Items listed in a dataset:
※
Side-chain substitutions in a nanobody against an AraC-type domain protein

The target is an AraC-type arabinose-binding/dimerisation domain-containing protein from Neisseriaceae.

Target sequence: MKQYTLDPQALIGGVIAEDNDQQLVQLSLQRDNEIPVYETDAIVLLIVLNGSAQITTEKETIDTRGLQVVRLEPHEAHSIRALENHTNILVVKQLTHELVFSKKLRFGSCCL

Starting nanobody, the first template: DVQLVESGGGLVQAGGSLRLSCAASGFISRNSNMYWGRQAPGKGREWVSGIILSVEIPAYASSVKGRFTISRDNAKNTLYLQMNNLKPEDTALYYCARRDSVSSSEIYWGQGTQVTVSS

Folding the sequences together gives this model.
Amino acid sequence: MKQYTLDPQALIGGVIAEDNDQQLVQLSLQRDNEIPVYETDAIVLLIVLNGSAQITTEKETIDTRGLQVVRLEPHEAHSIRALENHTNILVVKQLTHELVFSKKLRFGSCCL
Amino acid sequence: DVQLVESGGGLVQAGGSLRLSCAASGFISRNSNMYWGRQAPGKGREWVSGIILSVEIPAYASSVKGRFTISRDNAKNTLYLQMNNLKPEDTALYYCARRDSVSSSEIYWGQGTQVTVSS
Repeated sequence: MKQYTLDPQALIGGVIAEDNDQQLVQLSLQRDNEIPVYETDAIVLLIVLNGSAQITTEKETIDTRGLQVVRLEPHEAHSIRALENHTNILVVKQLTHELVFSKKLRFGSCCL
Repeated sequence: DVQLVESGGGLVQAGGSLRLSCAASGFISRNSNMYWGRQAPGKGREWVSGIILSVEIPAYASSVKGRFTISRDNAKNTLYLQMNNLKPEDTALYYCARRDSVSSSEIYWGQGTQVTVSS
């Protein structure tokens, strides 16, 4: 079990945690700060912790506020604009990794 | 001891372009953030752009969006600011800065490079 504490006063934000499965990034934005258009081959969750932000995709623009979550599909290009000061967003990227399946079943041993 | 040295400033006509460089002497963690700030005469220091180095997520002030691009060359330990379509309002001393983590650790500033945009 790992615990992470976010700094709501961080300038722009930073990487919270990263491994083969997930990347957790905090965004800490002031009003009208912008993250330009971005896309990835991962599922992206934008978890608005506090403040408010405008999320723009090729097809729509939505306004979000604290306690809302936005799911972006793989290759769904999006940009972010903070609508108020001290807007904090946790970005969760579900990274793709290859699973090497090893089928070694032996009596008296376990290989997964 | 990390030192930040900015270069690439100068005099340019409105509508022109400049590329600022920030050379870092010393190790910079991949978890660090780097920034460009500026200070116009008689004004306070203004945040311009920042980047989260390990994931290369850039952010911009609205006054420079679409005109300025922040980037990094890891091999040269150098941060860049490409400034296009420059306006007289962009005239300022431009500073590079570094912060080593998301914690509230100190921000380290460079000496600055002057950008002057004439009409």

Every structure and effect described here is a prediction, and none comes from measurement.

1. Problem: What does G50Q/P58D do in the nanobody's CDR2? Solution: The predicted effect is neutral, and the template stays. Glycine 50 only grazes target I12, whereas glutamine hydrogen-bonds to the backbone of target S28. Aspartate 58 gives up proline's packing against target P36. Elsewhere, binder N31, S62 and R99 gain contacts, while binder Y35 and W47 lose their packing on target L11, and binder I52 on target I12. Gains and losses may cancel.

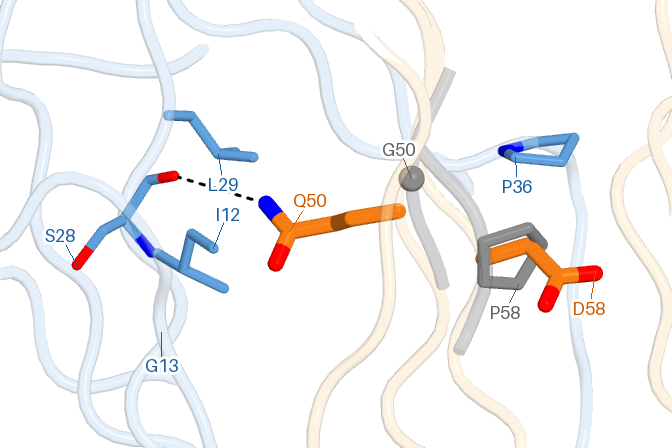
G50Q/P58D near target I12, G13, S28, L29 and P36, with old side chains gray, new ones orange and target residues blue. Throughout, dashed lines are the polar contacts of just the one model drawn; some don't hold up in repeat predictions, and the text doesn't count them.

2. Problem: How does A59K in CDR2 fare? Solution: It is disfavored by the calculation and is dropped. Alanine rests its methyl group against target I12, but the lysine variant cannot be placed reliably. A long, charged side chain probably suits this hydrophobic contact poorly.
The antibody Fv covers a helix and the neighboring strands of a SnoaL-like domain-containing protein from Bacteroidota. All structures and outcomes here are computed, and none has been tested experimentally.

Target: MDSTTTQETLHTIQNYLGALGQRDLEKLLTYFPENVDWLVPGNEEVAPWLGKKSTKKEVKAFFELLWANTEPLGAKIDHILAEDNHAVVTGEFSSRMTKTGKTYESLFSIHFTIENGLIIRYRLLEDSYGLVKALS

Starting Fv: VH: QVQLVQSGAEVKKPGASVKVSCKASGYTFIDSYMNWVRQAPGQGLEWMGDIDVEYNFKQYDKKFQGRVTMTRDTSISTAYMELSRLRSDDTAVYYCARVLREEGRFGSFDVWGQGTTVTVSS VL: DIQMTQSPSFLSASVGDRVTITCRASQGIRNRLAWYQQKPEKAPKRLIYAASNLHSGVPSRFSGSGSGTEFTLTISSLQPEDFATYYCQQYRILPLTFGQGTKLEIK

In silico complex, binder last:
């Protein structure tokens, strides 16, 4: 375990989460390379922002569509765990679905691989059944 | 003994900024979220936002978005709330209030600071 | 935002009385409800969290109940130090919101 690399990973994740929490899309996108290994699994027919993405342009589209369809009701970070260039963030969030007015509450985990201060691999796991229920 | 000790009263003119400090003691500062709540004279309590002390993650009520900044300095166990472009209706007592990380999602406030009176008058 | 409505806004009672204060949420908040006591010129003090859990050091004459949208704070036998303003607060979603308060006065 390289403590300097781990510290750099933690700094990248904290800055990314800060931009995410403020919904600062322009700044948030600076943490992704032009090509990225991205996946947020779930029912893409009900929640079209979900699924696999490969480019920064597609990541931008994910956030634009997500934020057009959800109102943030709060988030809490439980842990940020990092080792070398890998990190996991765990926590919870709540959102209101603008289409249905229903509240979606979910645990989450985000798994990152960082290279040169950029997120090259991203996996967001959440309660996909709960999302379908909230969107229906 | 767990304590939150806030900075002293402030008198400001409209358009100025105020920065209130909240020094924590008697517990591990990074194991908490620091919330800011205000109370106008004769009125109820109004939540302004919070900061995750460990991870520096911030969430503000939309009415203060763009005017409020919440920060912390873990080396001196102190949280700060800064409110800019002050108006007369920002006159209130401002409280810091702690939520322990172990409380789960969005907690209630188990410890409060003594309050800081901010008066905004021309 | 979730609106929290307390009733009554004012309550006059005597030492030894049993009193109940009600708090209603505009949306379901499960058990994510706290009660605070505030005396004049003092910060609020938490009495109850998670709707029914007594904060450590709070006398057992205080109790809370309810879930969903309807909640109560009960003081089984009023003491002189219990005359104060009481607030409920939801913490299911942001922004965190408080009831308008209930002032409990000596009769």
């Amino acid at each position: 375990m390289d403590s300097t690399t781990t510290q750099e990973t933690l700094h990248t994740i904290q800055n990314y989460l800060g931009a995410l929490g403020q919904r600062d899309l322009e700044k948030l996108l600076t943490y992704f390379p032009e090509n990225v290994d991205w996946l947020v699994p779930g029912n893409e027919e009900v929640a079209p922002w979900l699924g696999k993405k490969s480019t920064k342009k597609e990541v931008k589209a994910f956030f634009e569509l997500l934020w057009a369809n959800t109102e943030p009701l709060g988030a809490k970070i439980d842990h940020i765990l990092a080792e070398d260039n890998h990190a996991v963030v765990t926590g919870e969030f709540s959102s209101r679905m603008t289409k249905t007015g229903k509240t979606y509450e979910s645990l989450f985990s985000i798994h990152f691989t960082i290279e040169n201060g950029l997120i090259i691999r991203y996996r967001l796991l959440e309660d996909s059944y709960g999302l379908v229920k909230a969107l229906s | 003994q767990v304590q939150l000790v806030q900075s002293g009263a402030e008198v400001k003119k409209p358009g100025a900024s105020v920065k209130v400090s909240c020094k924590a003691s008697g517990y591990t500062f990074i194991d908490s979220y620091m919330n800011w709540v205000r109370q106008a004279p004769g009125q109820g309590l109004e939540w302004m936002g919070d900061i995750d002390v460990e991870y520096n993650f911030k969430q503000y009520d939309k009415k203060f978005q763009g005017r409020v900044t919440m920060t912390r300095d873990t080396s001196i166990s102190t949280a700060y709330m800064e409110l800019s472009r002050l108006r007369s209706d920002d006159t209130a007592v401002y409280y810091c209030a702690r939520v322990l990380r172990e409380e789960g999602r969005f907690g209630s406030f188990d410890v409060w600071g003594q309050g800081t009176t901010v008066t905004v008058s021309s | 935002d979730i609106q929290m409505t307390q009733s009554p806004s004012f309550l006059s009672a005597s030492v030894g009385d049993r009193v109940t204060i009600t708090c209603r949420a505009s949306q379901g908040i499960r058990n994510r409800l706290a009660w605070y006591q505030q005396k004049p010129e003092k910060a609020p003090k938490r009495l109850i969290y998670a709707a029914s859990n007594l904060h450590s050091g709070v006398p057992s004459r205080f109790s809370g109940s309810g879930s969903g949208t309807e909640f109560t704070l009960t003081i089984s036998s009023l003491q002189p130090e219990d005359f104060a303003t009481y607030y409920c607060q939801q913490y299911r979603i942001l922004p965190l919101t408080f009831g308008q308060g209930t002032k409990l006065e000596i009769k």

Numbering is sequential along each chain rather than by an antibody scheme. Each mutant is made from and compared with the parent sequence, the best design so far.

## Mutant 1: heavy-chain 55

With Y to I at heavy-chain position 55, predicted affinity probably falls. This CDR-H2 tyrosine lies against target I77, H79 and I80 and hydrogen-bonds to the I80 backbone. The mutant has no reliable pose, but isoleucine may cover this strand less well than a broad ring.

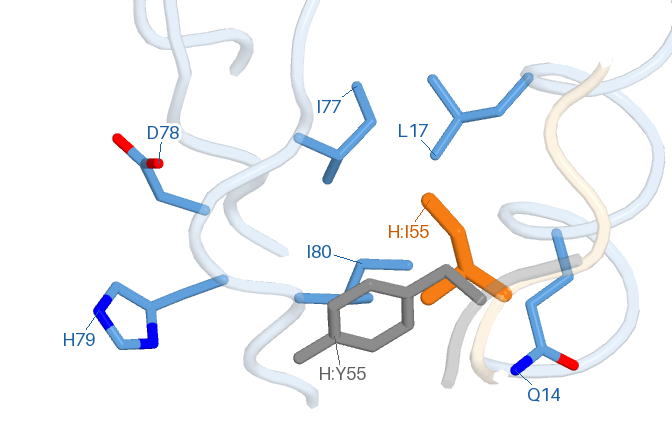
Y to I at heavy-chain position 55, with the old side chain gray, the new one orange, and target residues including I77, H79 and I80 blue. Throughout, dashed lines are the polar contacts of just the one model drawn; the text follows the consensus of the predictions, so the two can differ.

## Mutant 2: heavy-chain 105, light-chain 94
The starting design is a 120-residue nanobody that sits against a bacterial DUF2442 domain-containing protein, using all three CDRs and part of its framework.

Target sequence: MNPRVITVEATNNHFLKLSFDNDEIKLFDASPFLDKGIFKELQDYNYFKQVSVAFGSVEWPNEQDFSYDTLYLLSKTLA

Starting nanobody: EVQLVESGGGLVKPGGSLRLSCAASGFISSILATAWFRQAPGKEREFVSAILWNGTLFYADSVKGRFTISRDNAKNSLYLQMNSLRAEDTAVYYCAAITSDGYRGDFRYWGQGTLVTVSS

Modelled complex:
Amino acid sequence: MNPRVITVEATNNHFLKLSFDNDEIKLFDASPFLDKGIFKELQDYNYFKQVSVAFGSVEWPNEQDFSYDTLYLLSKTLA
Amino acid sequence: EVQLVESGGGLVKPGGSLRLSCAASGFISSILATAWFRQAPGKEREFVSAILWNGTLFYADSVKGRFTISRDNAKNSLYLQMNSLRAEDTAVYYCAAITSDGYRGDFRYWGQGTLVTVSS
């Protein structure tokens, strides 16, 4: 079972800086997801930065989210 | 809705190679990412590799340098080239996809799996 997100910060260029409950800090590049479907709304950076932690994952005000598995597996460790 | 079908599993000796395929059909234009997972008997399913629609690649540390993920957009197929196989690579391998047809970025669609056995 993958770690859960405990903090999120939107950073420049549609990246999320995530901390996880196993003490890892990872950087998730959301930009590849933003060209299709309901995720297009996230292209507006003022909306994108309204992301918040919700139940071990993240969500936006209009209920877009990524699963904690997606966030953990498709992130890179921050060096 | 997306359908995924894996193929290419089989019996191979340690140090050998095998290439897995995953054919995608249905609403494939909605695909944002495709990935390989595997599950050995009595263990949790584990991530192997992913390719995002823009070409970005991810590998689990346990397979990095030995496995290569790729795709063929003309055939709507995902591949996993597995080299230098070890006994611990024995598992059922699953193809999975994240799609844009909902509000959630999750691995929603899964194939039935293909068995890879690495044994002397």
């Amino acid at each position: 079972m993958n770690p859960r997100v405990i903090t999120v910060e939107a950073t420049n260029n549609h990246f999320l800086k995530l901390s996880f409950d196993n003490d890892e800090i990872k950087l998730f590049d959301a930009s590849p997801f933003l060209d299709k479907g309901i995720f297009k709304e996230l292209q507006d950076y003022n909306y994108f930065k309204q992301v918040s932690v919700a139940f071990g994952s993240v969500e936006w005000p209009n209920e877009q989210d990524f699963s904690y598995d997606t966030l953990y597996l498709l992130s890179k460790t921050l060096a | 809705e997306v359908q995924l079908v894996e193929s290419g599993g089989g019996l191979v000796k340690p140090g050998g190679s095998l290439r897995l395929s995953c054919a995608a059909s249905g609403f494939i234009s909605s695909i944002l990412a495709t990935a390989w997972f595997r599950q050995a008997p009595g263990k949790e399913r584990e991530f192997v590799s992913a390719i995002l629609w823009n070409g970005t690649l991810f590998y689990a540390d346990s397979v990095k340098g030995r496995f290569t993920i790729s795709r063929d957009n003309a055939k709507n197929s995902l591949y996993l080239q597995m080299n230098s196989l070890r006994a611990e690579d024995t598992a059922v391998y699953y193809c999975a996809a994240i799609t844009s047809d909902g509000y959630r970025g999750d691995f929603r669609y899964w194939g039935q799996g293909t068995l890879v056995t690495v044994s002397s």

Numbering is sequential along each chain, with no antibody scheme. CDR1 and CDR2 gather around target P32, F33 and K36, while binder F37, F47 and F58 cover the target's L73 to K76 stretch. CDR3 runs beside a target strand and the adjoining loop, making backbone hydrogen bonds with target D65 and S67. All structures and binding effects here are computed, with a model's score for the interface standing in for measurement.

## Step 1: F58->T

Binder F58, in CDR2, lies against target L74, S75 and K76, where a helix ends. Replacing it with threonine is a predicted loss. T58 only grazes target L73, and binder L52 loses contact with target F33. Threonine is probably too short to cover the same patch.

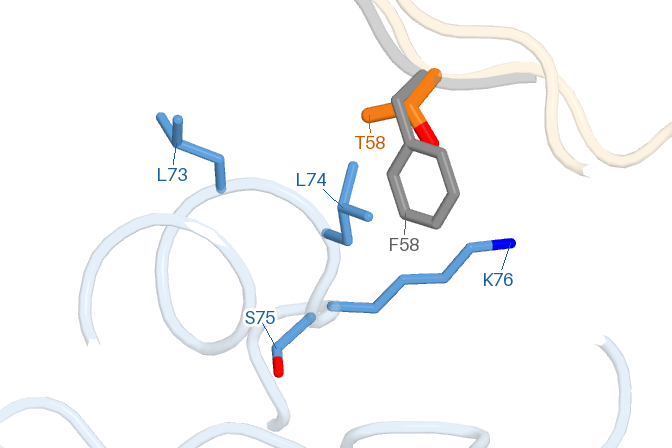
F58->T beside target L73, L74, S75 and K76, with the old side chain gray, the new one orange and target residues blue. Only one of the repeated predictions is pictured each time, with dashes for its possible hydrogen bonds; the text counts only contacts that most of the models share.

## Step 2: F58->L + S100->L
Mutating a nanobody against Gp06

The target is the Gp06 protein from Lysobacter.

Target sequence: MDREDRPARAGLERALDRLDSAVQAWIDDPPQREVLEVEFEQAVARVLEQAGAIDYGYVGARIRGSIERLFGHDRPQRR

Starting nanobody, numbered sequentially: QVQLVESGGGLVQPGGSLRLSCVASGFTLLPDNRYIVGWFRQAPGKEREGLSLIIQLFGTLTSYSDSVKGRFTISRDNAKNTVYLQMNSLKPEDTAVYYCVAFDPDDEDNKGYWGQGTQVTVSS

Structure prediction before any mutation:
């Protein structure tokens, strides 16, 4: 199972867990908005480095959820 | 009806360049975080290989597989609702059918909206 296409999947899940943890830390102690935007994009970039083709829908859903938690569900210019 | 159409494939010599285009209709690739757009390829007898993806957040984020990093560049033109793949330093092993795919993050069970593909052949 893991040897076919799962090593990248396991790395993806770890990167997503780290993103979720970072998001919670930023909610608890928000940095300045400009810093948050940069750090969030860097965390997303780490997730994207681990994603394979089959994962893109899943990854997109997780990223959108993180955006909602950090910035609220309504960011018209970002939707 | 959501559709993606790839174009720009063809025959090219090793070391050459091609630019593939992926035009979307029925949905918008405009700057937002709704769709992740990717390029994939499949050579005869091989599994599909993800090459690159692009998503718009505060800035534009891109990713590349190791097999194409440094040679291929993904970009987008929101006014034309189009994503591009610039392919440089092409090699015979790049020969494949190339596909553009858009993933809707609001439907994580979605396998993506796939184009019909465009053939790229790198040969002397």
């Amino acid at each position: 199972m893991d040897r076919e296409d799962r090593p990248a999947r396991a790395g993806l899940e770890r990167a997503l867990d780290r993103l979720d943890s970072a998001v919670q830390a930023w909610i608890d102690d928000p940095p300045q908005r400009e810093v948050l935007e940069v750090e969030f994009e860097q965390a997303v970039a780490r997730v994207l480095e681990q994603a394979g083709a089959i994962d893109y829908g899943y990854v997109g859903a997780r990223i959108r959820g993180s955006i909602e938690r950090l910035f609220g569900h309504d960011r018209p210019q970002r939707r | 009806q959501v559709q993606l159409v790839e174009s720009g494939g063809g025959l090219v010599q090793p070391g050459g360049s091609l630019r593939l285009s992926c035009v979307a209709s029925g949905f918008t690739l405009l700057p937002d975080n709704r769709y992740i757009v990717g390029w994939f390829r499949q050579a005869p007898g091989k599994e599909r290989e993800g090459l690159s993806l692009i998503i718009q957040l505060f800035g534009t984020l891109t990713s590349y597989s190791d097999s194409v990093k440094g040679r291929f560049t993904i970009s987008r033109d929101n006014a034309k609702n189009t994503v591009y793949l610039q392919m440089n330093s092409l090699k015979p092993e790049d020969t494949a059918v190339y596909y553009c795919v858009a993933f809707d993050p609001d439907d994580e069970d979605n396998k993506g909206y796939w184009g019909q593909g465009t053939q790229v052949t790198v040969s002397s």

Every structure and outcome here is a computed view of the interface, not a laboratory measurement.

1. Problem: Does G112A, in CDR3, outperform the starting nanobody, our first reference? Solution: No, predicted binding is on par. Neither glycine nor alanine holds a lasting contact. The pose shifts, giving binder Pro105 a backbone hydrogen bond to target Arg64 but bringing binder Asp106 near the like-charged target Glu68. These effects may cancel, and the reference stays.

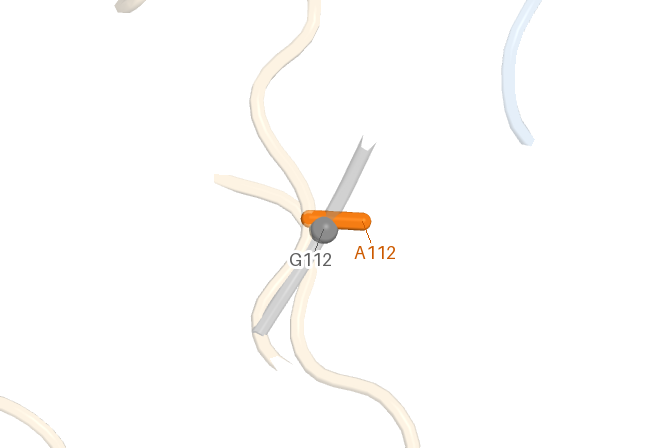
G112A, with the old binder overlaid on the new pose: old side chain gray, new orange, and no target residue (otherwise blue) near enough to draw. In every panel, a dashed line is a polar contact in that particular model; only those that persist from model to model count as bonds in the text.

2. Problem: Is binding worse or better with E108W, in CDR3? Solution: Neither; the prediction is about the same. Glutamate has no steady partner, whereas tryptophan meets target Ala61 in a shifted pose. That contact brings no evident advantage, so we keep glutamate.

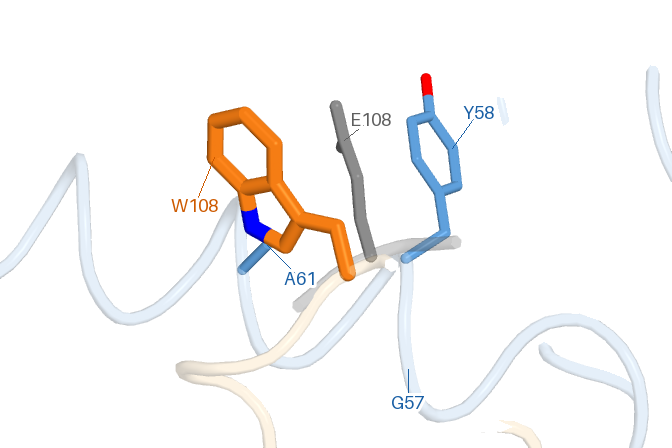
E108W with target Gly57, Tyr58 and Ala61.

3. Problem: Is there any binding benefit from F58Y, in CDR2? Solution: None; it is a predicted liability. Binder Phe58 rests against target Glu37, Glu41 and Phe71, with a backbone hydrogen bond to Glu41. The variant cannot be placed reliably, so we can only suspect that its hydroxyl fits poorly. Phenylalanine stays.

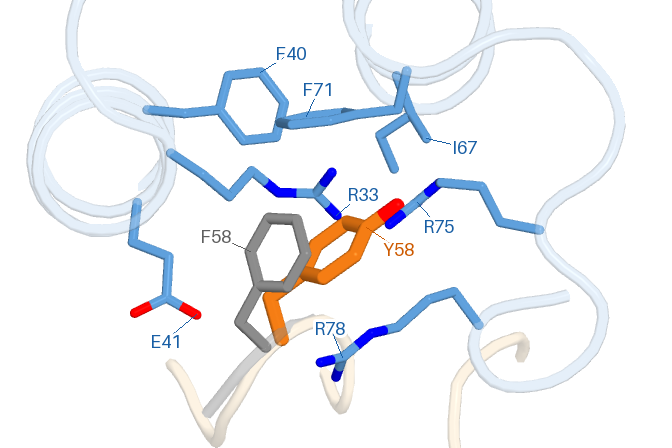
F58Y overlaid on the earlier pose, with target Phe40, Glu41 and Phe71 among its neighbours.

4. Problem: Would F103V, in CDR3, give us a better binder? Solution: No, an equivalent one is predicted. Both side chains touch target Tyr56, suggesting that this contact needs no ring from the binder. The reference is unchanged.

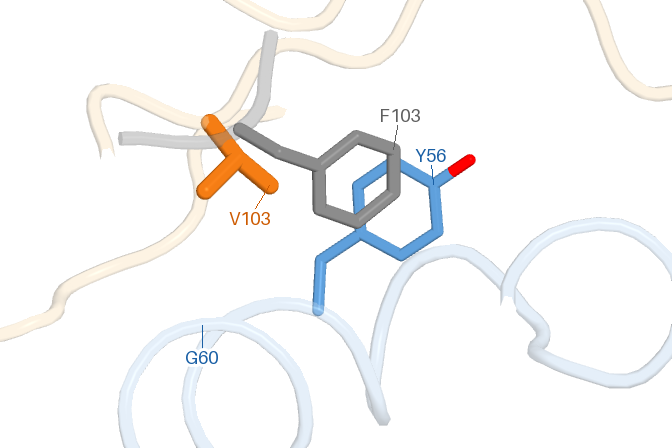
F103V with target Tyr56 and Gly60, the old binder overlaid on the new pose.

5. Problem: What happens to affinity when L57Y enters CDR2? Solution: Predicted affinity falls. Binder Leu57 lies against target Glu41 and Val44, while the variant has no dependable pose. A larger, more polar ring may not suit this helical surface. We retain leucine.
※
Scan the lines above for the word "placed" and copy every one where it occurs.

2. Problem: How does A59K in CDR2 fare? Solution: It is disfavored by the calculation and is dropped. Alanine rests its methyl group against target I12, but the lysine variant cannot be placed reliably. A long, charged side chain probably suits this hydrophobic contact poorly.
3. Problem: Is there any binding benefit from F58Y, in CDR2? Solution: None; it is a predicted liability. Binder Phe58 rests against target Glu37, Glu41 and Phe71, with a backbone hydrogen bond to Glu41. The variant cannot be placed reliably, so we can only suspect that its hydroxyl fits poorly. Phenylalanine stays.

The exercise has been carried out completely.